In a sense, the world Walid saw had shifted. The dissolution of Palestinian consciousness hadn’t worked, and the attempt to “remake” Palestinians into docile subjects was an abject failure. The new objective was no longer to “remake,” but to exterminate. The process of erasure continued for six months, and Walid emerged as one of its martyrs, dying of systematic and deliberate medical negligence.
The reason that shift occurred is that it became apparent that decades of the attempted domestication of the Palestinian liberation project, while nominally successful on the structural level in the West Bank, had little to show for itself when it came to pacifying the young generation of prisoners in the big prison.

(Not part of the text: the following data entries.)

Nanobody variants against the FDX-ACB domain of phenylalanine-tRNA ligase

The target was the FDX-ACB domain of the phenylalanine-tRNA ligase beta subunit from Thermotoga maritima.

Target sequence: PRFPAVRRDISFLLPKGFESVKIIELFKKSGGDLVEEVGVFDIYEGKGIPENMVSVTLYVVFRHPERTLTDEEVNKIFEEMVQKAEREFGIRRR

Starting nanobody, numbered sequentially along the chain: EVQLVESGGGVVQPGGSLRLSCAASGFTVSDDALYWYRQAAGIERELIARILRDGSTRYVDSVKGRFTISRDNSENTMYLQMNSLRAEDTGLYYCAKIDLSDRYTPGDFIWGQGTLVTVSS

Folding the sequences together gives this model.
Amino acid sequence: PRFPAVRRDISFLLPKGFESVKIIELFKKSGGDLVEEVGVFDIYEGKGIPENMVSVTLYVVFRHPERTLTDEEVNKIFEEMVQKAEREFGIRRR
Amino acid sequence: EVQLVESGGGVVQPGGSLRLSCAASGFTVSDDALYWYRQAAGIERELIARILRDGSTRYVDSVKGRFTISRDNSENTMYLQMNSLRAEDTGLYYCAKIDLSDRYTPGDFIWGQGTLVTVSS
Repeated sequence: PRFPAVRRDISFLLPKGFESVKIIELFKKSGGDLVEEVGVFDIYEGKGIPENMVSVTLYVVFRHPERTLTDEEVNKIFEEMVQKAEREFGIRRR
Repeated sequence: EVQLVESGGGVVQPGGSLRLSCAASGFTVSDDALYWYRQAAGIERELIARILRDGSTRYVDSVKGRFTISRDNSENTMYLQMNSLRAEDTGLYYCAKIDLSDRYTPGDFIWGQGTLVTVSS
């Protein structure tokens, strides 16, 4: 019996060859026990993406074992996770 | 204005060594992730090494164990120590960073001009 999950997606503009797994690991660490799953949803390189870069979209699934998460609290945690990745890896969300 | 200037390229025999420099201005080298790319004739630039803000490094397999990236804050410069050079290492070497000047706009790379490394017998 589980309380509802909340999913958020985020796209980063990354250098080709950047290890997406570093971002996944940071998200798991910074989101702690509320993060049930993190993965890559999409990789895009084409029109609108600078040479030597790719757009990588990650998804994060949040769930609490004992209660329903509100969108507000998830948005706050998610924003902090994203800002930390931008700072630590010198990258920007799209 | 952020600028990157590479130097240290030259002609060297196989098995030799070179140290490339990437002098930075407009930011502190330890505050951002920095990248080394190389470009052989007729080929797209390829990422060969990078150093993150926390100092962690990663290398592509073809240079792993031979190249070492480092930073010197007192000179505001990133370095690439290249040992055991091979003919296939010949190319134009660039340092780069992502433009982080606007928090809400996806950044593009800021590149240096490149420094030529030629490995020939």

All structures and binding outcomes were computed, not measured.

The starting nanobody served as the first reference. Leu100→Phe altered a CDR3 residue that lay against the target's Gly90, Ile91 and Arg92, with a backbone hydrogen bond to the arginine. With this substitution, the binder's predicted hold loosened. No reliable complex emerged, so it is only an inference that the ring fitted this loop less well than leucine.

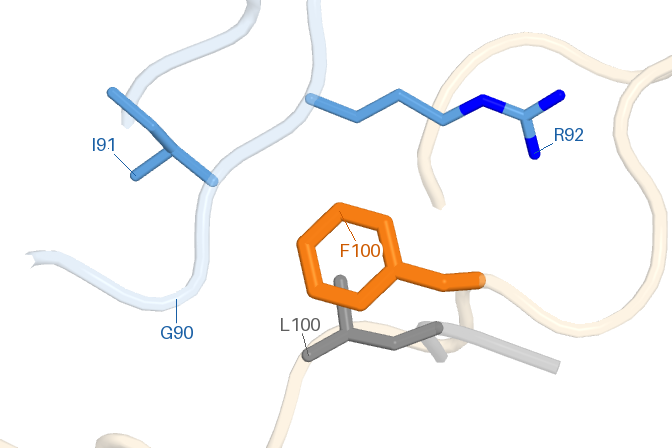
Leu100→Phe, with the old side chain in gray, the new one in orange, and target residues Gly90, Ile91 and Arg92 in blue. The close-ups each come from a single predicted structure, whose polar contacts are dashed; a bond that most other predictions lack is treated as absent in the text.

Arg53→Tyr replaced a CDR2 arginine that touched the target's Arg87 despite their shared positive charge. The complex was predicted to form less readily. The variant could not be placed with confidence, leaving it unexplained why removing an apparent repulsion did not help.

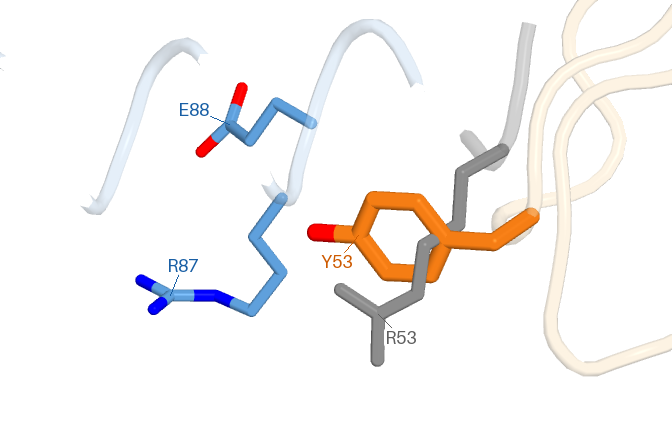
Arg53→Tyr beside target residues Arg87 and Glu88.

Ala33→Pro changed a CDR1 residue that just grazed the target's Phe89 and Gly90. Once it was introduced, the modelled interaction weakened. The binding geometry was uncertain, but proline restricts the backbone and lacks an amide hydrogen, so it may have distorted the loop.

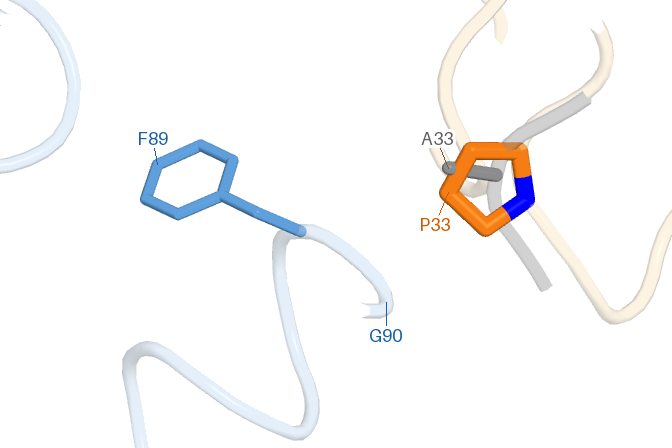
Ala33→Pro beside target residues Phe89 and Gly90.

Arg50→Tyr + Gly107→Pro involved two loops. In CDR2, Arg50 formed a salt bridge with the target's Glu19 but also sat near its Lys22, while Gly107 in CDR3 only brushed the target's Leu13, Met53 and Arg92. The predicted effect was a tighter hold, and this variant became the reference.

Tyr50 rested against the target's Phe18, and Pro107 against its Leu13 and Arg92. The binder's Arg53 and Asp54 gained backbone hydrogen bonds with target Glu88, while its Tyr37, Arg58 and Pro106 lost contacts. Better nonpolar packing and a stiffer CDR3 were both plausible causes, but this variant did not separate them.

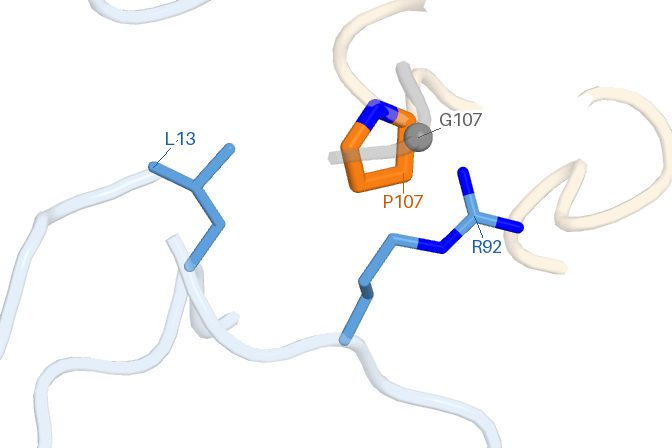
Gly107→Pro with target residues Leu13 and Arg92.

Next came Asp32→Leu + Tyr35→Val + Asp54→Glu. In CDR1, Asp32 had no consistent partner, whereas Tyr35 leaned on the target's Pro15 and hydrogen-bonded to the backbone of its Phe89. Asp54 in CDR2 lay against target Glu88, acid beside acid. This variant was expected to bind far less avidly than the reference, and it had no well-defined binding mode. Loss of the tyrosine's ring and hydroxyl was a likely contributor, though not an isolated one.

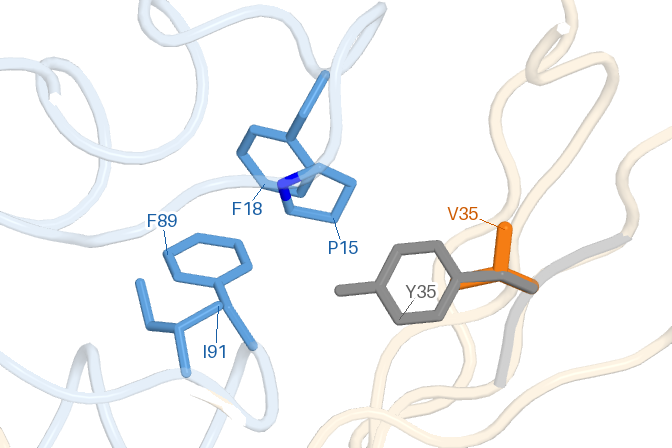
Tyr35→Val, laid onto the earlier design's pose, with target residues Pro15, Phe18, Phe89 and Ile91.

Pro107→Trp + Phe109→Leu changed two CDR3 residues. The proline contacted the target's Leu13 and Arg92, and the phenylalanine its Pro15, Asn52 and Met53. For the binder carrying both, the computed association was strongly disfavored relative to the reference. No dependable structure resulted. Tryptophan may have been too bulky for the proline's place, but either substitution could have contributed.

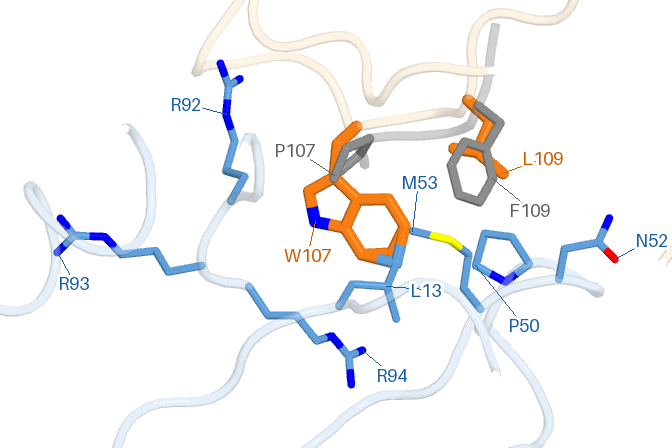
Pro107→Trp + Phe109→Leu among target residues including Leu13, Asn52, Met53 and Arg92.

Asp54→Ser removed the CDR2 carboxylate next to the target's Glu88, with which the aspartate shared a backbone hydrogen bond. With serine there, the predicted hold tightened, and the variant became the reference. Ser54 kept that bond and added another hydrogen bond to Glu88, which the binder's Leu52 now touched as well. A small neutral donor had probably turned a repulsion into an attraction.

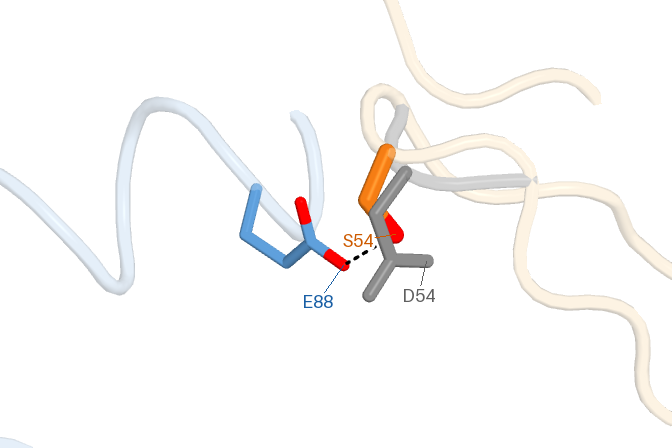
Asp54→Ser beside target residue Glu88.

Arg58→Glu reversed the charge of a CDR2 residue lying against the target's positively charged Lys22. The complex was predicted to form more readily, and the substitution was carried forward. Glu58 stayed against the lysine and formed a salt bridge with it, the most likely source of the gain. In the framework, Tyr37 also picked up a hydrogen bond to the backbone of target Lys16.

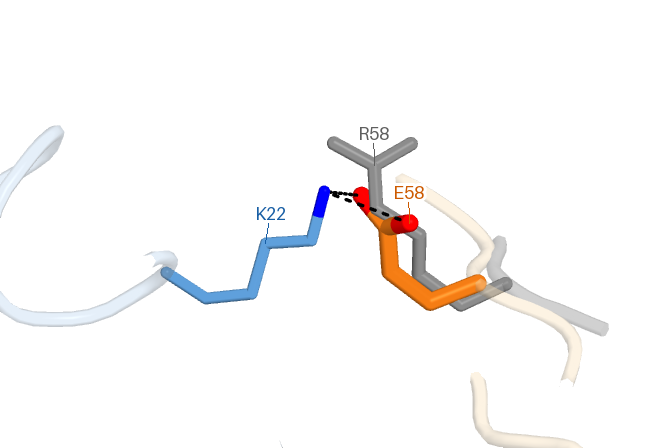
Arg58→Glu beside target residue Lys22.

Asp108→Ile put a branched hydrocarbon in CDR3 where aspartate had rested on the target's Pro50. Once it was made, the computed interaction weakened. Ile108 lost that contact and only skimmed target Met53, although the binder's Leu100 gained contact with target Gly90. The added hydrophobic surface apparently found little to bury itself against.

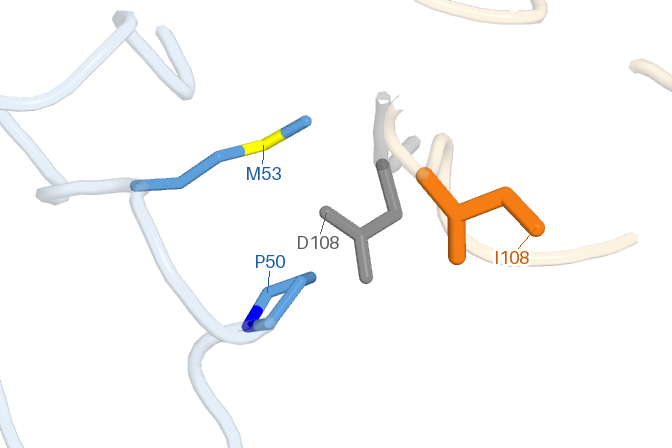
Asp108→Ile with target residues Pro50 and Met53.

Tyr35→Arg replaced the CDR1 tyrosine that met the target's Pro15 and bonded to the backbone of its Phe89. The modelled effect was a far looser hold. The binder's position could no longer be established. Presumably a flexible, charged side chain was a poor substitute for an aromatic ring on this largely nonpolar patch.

The same could be said of the little prison, too. Walid’s struggle throughout his decades of imprisonment is a testament to that. While he pointed out that the prison authorities had successfully imposed a voluntary silence on the Palestinian prisoners’ movement during Israel’s earlier wars on Gaza, which he saw as a testament to the extent of Israeli control over prisoners, he never accepted that reality as inevitable. His subsequent actions in the little prison and the actions of his counterparts in the big prison are the greatest evidence that the Iron Wall was not invincible.
He made this clear in his own words when explaining why he wrote Tale of the Oil’s Secret.
“The prison does not confine us with its walls and barbed wire alone,” he said in a smuggled recording. “And my motivation in writing Tale of the Oil’s Secret was not to be creative, but to remain steadfast within my imprisonment.”
He believed that his steadfastness in prison would not have been possible had he not freed himself from its confines. He defied it in more ways than one, from giving life to Milad to speaking to his people who languished in the big prison on the other side — because, as he said, “as much as I desired to be freed from prison, I wanted to free myself from the prison inside me.”